Picture Show wrote: "This is a gay, carefree farce based on the radio show with which the Ben Lyon family have won thousands of admirers. ... Amusing entertainment,"

Picturegoer wrote: "No sentiment, no tears, just high-speed domestic pandemonium, beating the laughs out of one gag and hurrying on to the next. ... Bebe, Ben, Richard and Barbara have what it takes, plus the ability to project warm personalities. Val Guest's expert direction does the rest. There's real teamwork and an absence of that self-conscious, arch humour found in many British tea-time farces. For light family entertainment, this is the life."

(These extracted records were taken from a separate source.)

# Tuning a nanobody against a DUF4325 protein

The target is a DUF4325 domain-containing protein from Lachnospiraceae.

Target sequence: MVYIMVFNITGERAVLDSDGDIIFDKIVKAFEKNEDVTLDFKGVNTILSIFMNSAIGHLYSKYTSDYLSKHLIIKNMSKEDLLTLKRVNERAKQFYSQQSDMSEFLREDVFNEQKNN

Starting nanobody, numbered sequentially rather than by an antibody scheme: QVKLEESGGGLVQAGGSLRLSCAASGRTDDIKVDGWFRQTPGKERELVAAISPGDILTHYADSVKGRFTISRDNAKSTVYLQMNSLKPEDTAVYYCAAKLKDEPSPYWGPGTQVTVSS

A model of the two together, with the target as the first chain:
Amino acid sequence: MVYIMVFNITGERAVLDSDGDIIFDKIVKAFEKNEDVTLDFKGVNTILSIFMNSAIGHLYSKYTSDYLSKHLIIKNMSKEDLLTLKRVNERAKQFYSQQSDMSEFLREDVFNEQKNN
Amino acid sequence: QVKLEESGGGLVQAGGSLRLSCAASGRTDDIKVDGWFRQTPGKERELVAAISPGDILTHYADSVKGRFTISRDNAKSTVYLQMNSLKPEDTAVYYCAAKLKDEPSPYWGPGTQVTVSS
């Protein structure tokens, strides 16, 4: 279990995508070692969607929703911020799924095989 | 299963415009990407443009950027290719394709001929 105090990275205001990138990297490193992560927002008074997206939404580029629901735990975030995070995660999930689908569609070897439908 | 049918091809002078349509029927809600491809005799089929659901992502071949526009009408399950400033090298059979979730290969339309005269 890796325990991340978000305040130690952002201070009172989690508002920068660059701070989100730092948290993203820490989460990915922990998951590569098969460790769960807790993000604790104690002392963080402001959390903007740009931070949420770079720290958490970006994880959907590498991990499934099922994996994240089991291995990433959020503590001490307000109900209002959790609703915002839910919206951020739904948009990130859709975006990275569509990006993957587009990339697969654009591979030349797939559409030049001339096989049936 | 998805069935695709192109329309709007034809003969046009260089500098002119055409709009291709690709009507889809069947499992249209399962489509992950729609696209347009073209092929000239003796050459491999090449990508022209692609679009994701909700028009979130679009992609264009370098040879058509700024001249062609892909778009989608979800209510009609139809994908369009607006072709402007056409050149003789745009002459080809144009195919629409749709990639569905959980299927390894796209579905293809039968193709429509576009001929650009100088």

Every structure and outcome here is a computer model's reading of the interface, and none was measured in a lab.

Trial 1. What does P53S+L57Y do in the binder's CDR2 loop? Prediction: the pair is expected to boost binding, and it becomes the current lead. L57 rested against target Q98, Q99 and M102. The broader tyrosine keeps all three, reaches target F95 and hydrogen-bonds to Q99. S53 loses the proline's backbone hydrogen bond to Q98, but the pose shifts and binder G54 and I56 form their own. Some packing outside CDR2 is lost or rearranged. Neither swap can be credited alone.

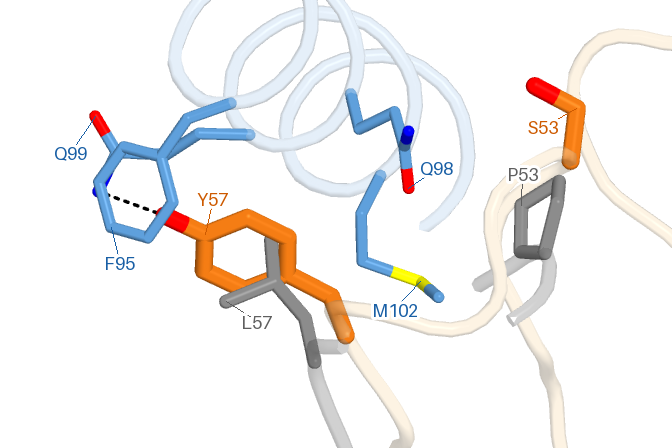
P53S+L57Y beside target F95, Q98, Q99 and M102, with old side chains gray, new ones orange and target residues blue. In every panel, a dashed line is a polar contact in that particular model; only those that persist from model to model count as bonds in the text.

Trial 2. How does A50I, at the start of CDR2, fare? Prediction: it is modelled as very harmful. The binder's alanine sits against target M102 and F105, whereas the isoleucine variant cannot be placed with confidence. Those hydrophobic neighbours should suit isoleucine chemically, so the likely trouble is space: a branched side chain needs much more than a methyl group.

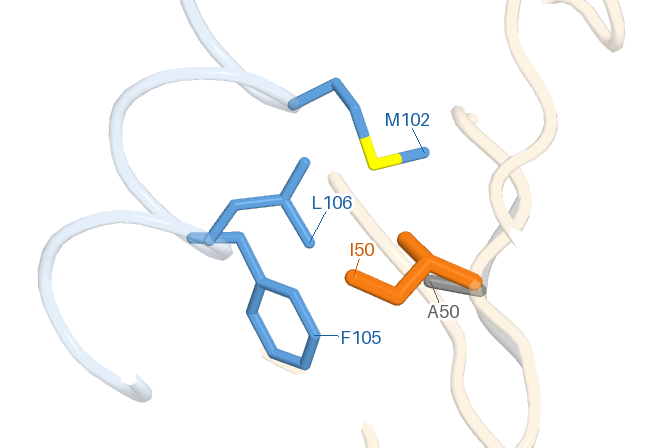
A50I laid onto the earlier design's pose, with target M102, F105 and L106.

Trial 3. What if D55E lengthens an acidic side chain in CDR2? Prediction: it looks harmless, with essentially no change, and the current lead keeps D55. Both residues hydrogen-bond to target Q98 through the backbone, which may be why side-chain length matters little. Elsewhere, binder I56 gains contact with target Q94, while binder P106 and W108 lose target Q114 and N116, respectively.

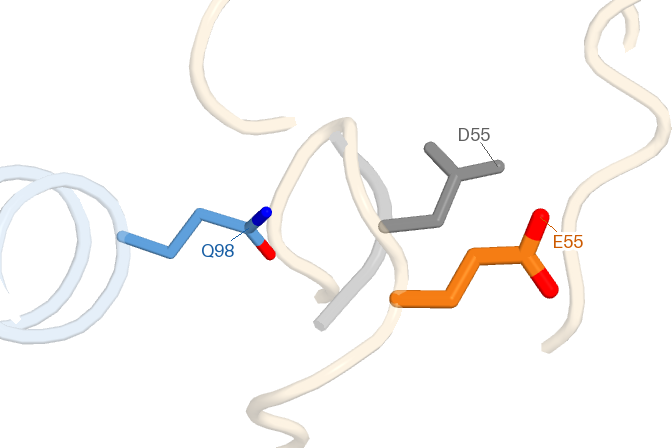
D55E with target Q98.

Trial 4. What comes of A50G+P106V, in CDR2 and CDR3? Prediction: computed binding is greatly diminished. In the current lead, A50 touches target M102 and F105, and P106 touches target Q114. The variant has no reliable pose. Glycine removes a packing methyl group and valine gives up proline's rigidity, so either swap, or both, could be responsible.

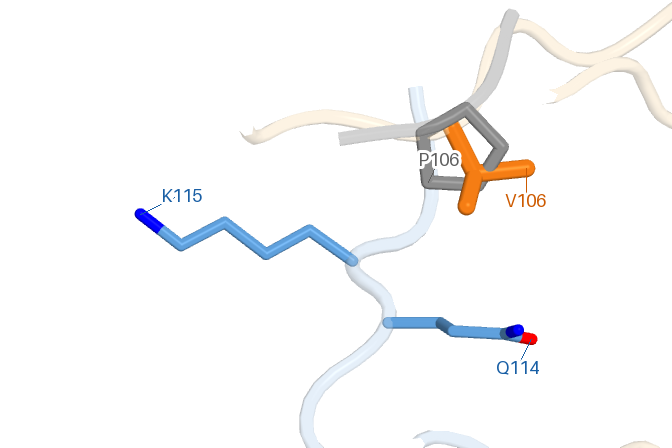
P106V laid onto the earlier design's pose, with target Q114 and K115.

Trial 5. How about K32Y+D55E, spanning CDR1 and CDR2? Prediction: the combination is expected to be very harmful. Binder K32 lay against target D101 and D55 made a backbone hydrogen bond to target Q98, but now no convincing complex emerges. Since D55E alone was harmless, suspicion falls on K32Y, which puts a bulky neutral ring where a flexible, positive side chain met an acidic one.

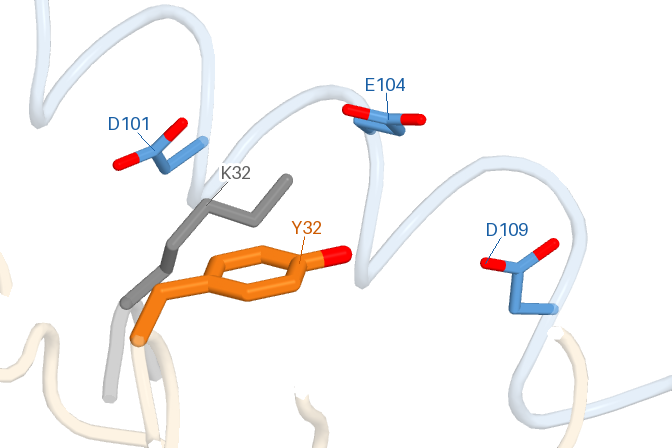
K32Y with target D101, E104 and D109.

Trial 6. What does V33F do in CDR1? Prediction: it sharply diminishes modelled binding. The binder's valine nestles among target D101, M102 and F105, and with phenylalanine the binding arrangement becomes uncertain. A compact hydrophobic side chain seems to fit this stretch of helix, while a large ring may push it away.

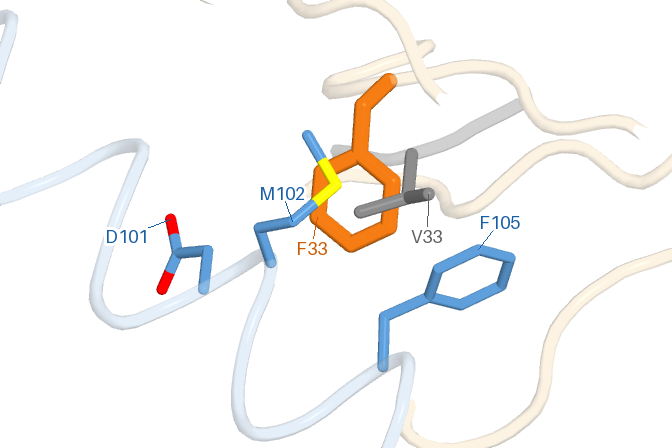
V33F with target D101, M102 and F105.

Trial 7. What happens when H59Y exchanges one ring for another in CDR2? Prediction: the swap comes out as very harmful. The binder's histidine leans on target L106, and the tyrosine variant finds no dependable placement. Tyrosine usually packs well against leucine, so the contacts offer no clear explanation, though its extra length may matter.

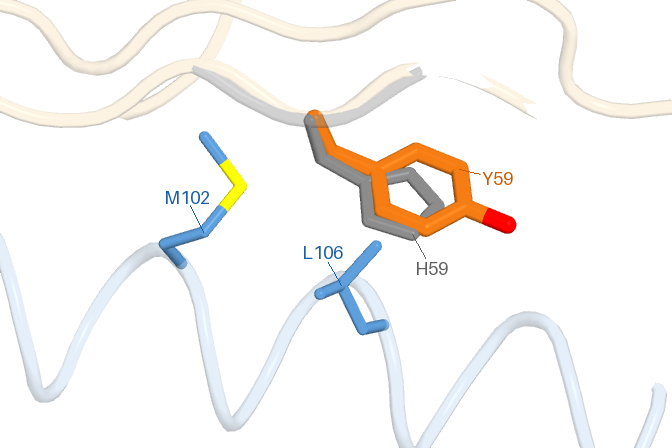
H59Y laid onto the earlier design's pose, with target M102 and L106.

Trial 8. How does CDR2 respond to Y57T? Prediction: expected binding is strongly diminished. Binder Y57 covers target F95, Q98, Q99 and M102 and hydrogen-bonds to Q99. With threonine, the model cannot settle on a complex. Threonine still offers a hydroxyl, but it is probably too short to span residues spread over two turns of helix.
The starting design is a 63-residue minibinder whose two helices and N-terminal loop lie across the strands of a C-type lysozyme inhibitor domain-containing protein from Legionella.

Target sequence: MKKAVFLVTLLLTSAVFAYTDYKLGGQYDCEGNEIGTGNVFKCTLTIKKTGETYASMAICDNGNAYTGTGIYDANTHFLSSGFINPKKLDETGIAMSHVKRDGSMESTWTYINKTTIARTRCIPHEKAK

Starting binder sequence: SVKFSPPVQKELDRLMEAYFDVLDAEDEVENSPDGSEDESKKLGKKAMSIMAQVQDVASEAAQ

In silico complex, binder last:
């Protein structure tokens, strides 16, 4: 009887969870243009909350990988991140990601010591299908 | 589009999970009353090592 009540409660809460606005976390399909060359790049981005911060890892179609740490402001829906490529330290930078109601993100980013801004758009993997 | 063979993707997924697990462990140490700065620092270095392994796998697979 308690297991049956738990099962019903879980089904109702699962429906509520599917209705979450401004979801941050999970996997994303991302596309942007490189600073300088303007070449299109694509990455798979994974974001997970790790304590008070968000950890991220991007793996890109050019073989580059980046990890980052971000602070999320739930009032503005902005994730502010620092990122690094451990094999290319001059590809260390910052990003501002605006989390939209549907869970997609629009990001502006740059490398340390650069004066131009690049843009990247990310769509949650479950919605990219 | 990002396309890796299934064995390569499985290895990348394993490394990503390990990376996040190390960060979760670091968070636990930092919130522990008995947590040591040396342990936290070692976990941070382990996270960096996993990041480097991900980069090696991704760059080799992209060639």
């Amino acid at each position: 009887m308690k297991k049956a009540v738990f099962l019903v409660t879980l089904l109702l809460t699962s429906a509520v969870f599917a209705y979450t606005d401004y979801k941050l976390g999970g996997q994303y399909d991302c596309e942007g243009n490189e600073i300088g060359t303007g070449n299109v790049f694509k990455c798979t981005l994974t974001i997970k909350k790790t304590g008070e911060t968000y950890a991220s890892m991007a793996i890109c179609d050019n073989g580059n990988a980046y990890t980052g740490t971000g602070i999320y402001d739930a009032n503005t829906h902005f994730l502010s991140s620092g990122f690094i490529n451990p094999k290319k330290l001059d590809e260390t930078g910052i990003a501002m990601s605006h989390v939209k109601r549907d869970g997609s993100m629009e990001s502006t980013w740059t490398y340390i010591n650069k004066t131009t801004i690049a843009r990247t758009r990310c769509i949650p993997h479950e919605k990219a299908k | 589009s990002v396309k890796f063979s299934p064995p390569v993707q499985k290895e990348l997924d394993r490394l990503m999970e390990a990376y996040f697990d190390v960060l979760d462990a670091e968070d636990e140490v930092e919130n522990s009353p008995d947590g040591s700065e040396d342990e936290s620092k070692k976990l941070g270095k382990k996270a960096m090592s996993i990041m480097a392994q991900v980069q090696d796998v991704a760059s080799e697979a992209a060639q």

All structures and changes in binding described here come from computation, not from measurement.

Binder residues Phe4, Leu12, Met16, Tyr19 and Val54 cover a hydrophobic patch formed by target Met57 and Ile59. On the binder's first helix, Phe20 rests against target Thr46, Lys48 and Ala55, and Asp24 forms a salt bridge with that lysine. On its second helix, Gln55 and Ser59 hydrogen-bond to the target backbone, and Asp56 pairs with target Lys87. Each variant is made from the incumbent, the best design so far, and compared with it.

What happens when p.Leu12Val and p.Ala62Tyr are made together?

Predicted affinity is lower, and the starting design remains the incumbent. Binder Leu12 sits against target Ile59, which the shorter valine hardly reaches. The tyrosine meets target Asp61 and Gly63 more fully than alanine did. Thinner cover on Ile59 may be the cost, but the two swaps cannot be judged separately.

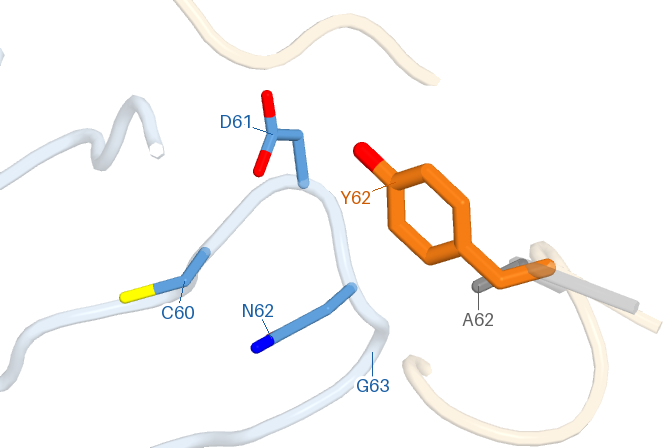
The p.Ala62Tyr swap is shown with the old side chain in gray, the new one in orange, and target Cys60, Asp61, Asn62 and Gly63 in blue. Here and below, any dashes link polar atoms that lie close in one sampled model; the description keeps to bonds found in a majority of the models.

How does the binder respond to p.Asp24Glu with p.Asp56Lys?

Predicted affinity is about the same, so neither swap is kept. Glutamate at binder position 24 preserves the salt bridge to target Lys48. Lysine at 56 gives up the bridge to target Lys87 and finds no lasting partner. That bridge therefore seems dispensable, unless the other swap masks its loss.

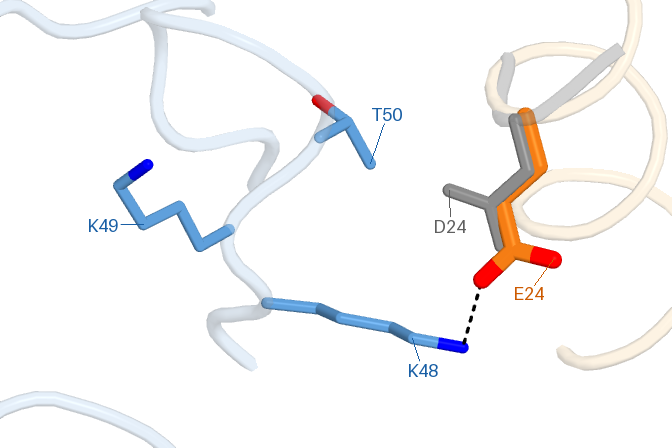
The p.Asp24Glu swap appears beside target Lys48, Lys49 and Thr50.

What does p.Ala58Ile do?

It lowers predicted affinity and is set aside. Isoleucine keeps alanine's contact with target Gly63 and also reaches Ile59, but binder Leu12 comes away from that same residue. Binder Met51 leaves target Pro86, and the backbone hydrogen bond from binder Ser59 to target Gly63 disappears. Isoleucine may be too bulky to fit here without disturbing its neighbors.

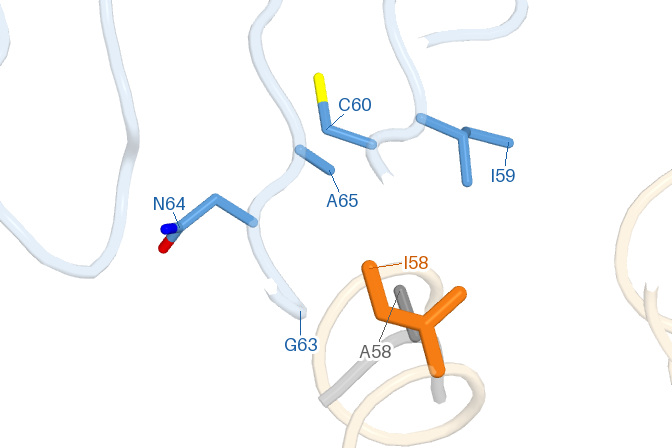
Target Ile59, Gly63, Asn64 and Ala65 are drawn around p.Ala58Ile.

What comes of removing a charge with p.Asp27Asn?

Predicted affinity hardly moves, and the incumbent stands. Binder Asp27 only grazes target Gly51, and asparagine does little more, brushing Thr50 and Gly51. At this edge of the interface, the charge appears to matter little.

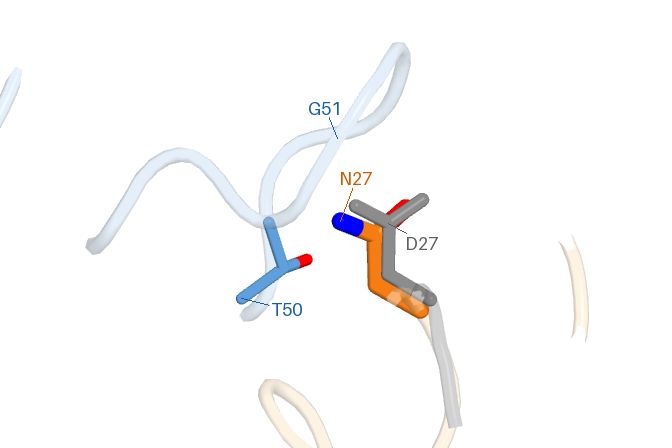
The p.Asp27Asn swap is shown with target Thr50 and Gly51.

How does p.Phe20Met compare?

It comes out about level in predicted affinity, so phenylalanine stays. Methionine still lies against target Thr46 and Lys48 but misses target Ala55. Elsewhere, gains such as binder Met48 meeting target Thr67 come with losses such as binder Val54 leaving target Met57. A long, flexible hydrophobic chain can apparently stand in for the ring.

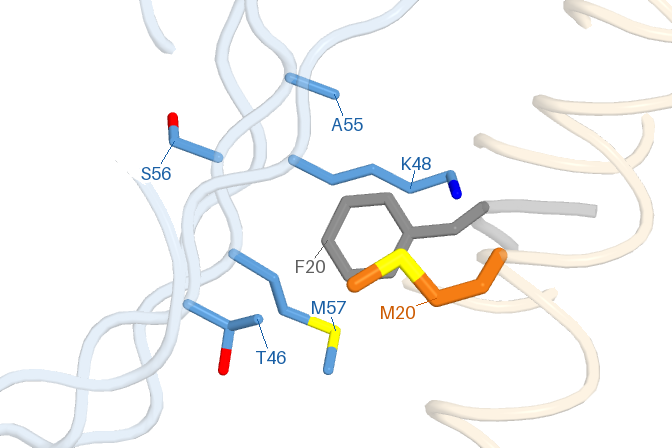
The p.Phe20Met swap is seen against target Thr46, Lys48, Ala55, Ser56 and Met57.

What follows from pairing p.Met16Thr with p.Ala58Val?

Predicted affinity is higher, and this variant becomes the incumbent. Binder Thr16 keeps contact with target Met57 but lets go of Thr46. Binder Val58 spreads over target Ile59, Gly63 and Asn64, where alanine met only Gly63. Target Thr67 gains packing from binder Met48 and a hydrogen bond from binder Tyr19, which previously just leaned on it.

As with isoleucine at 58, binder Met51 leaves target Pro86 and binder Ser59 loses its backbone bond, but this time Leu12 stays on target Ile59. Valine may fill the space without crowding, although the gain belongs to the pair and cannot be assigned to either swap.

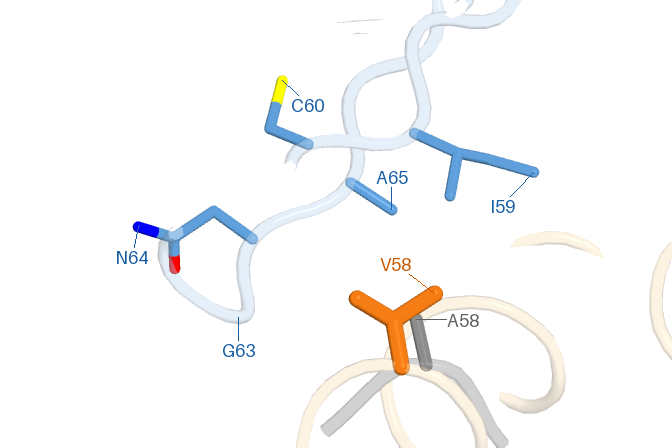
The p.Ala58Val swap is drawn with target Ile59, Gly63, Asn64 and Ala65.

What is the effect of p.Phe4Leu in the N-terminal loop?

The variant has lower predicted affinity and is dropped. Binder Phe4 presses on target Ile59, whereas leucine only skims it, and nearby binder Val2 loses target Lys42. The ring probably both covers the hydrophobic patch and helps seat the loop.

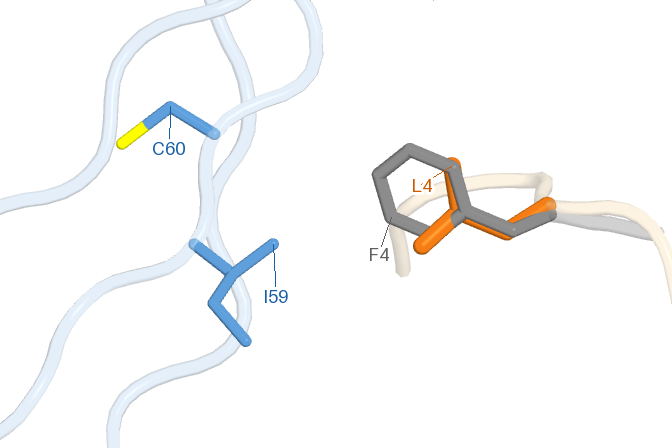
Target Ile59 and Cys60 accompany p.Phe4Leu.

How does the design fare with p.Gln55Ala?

The Radio Times Guide to Films gave the film 2/5 stars, writing: "Based on the second long-running radio show made in Britain by the American stars Ben Lyon and Bebe Daniels (after Hi Gang! in 1941), this is a lightweight domestic comedy whose cosy appeal has been attenuated by the passage of time. Their playing looks laboured, and the marshmallow script about a reluctant landlord doesn't help the cause."

In British Sound Films: The Studio Years 1928–1959 David Quinlan rated the film as "good", writing: "Domestic pandemonium at the double, from the hit radio series; laughs all the way."

Britmovie called it "a cheap but cheerful romp."